The Power and Peril of Gaming – How Our Game Console Was Teaching the Wrong Lesson

I am frequently an advocate for the benefits of children playing video games.  I realize that I am somewhat of an outlier but watching my children play I have seen them building real world skills like logical thinking and problem solving.  Occasionally I will hear their pangs of frustration but I appreciate watching them strengthen their resolve as they work to overcome a task and complete an adventure.  Admittedly there can be many challenges too but for the most part I see the positives outweighing the negatives.  Until this weekend, I hadn’t really understood a negative impact of one particular type of game – the Kinect Sports games.

kinectsports.04.lgThis past weekend was the annual May Day 5K race in my little suburban town.  As with most years, my family was participating in the race as a way to get a little exercise and to pay homage to the gods of spring.  This year was even more anticipated with the especially long and brutal winter we had in Minnesota.  As the date approached, we were watching the favorable weather forecast and looking forward to finding a little sunshine and warmth.  This particular “race” attracts runners, joggers, and walkers of every athletic level with the simple goal of getting the heart pumping.  Most participants weren’t expecting to win the race – or at least so I thought.

In previous years my family had walked the route and on more than one occasion we were pushing a stroller or carrying one of the kids at least part of the way.  This year was going to be different though.  For a number of weeks my seven year old son had suggested that he wanted to run the race.  On my personal runs, both he and my daughter had tagged along the first mile so I thought 5K might be a little challenging but with a few rest breaks it could be doable.  At a minimum I thought it was a good stretch goal for him.
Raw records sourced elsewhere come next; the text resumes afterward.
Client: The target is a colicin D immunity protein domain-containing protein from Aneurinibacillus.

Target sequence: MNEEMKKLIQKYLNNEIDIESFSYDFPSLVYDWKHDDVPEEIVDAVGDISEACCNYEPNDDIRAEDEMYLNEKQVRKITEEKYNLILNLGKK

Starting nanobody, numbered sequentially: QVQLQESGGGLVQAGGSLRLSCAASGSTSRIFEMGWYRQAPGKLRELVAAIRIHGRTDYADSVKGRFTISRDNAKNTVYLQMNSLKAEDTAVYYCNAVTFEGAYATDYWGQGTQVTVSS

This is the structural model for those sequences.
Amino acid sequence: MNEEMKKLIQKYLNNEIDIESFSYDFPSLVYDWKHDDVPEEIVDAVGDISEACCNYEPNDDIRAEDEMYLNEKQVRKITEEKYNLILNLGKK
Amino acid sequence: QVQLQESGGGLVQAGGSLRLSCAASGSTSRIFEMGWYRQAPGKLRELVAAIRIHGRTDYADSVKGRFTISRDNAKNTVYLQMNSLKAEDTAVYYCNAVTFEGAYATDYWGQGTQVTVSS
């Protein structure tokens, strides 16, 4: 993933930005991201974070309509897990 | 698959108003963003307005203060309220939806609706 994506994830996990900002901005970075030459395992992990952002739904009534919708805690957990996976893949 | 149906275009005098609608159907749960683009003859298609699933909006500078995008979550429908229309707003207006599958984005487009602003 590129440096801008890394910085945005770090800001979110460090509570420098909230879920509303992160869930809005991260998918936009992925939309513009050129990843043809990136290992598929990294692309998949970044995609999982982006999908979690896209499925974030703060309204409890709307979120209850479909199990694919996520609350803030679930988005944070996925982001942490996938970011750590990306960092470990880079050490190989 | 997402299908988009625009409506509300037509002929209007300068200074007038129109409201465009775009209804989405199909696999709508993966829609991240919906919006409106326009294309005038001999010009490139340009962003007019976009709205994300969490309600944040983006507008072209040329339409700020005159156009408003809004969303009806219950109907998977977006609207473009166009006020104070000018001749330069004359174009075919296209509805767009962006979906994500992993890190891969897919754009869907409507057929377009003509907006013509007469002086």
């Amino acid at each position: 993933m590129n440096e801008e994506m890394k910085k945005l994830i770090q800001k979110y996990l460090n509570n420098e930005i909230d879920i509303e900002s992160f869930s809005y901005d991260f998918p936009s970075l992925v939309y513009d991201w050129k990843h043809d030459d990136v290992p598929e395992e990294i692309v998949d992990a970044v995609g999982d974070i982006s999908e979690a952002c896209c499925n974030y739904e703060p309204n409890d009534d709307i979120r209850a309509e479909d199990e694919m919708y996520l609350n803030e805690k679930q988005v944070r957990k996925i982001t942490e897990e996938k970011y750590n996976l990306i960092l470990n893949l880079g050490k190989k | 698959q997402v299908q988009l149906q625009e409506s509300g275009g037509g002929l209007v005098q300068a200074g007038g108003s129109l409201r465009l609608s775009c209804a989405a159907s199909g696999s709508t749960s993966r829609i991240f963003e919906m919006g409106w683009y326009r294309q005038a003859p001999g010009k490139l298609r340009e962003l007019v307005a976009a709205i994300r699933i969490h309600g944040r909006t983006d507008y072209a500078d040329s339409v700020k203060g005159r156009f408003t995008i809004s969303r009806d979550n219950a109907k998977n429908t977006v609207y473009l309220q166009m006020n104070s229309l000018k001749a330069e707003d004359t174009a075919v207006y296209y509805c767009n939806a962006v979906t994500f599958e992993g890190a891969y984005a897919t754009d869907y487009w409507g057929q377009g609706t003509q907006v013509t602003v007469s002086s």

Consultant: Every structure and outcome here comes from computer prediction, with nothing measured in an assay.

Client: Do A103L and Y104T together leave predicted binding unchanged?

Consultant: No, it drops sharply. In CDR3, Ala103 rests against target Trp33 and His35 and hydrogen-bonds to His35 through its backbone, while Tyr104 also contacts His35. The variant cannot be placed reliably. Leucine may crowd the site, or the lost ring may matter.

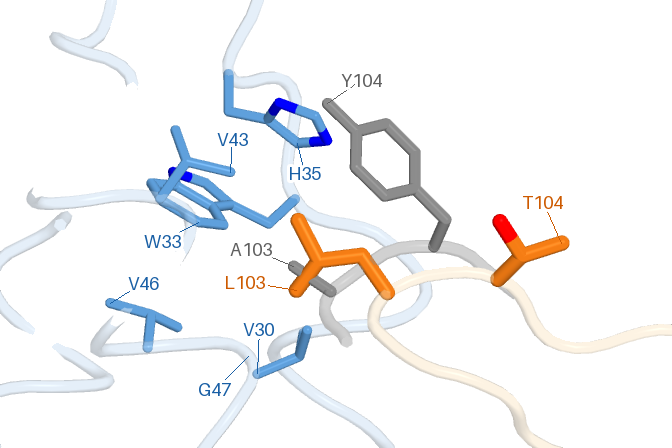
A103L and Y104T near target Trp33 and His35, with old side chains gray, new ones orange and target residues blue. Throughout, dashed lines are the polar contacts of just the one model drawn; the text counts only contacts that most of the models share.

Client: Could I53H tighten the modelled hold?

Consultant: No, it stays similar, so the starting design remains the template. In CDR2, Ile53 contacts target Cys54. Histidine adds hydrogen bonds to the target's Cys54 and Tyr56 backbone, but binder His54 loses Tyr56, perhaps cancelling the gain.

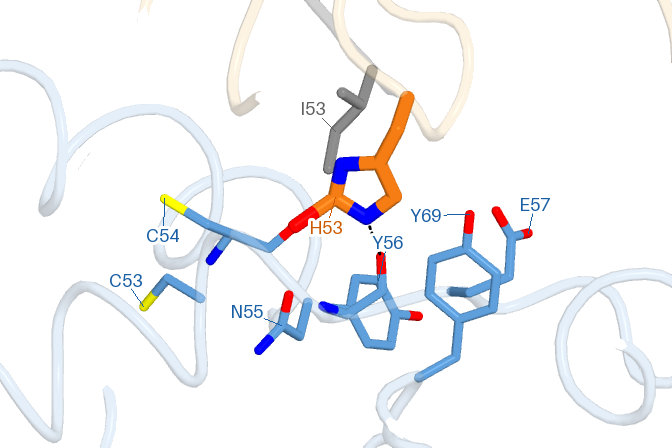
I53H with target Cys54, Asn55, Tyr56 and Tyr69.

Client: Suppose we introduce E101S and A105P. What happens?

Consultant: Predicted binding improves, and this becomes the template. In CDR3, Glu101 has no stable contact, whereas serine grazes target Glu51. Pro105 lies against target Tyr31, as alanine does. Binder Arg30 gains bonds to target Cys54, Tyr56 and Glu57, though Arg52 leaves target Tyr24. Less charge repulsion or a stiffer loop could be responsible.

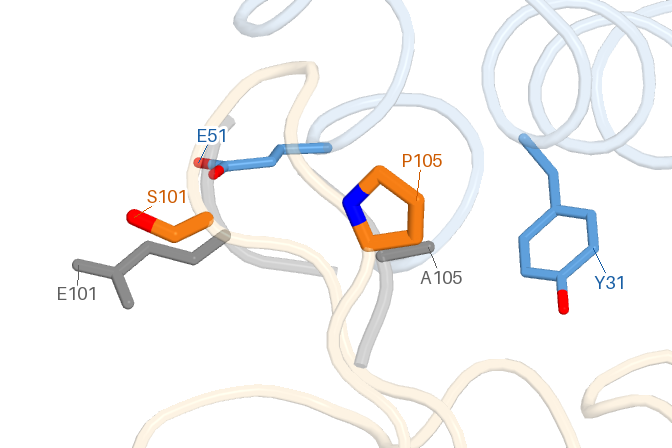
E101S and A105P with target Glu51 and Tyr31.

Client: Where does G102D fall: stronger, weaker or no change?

As we made our way to the starting line my son reaffirmed with the family that he is going to run this year and not walk.  He started out aggressively by running the first ¼ mile without stopping.  As we stopped a couple of times for him to catch his breath you could see he was getting annoyed by the number of people that were passing us.  It now became clear that he didn’t want to just run the race; he wanted to win the race.

As we picked up the pace and started to run again I was trying to comprehend how a seven year old could imagine that he could win a 5K (3.1 mi) race?  There were plenty of adults, teenagers, and middle school kids in this race – all bigger, stronger and likely faster than he was.  How was it that he imagined a 2nd grader, who had never really practiced for a race, would have a chance at winning?

The truth is that these exaggerated expectations were not entirely new.  My son has always been pretty competitive – some might say at times a little too competitive.  As parents we have tried to help him recognize his competitive behavior and adjust his tone to a healthy level but we were still conscious not to quell it completely.  For the remainder of the run (which involved plenty of walking and at least a few threats to “just quit”) I was searching my thoughts for a possible cause to his delusions of grandeur.

For years I have been a proponent of video games as an opportunity for children to build perseverance and learn how to deal with failure and setbacks (see Gaming: A Refuge Where Kids Can Learn How to Fail).  After frequent discussions with other parents on the perils of academic grade inflation, 7th place ribbons, and “no score” little league – the binary option of “a win” or “a loss” in video game was a welcome change.  For the record, I am still trying to figure out who we are trying to appease with no score little league?  From my observations every single kid on the field knew exactly what the score was but we decide not to put it up on the scoreboard?

As I was thinking about the benefits of video games I wondered if there might also be a negative corollary: were some games suggesting that success can come easily?  In our house we’ve had the Kinect camera for the Xbox 360 for several years.  It really is an amazing piece of technology in that it allows the player to become part of the game by tracking their movements and rendering them as player on the screen.  With the handful of games we have purchased our kids are able to “play” almost every sport imaginable, a few titles include baseball, golf, bowling, soccer, volleyball, skiing, and track and field.

During the game the child is able to mimic the motions necessary to “win” but they never fully understand the talent and practice required to really play the sport.  They experience the thrill of victory without the required dedication or struggle that comes from working to master a real sport.  They never have to log their 10,000 hours of practice as author Malcolm Gladwell suggests in his book Outliers.  Now there definitely is a positive element to these games in the form of physical exercise.  It is great to see them off of the coach and moving, especially during the long indoor months of Minnesota’s winter.  The challenge comes in reinforcing the fact that their proficiency in the game doesn’t translate back into the real world.

So back to the 5K race – we did finish with a time of 37 minutes and 30 seconds which he and I both felt was quite respectable.  Along the route we worked on focusing on short-term goals like making it to the stoplight instead of “finishing the race” and that seemed to help.  We also talked about where he might finish amongst the 2nd grade racers which seemed to take some of the sting out of not winning.  We are far from having resolved this challenge of unreasonable expectations entirely but we are definitely on a healthier path.

Just maybe this will be the spark for his resolve to join me on a few more runs this summer?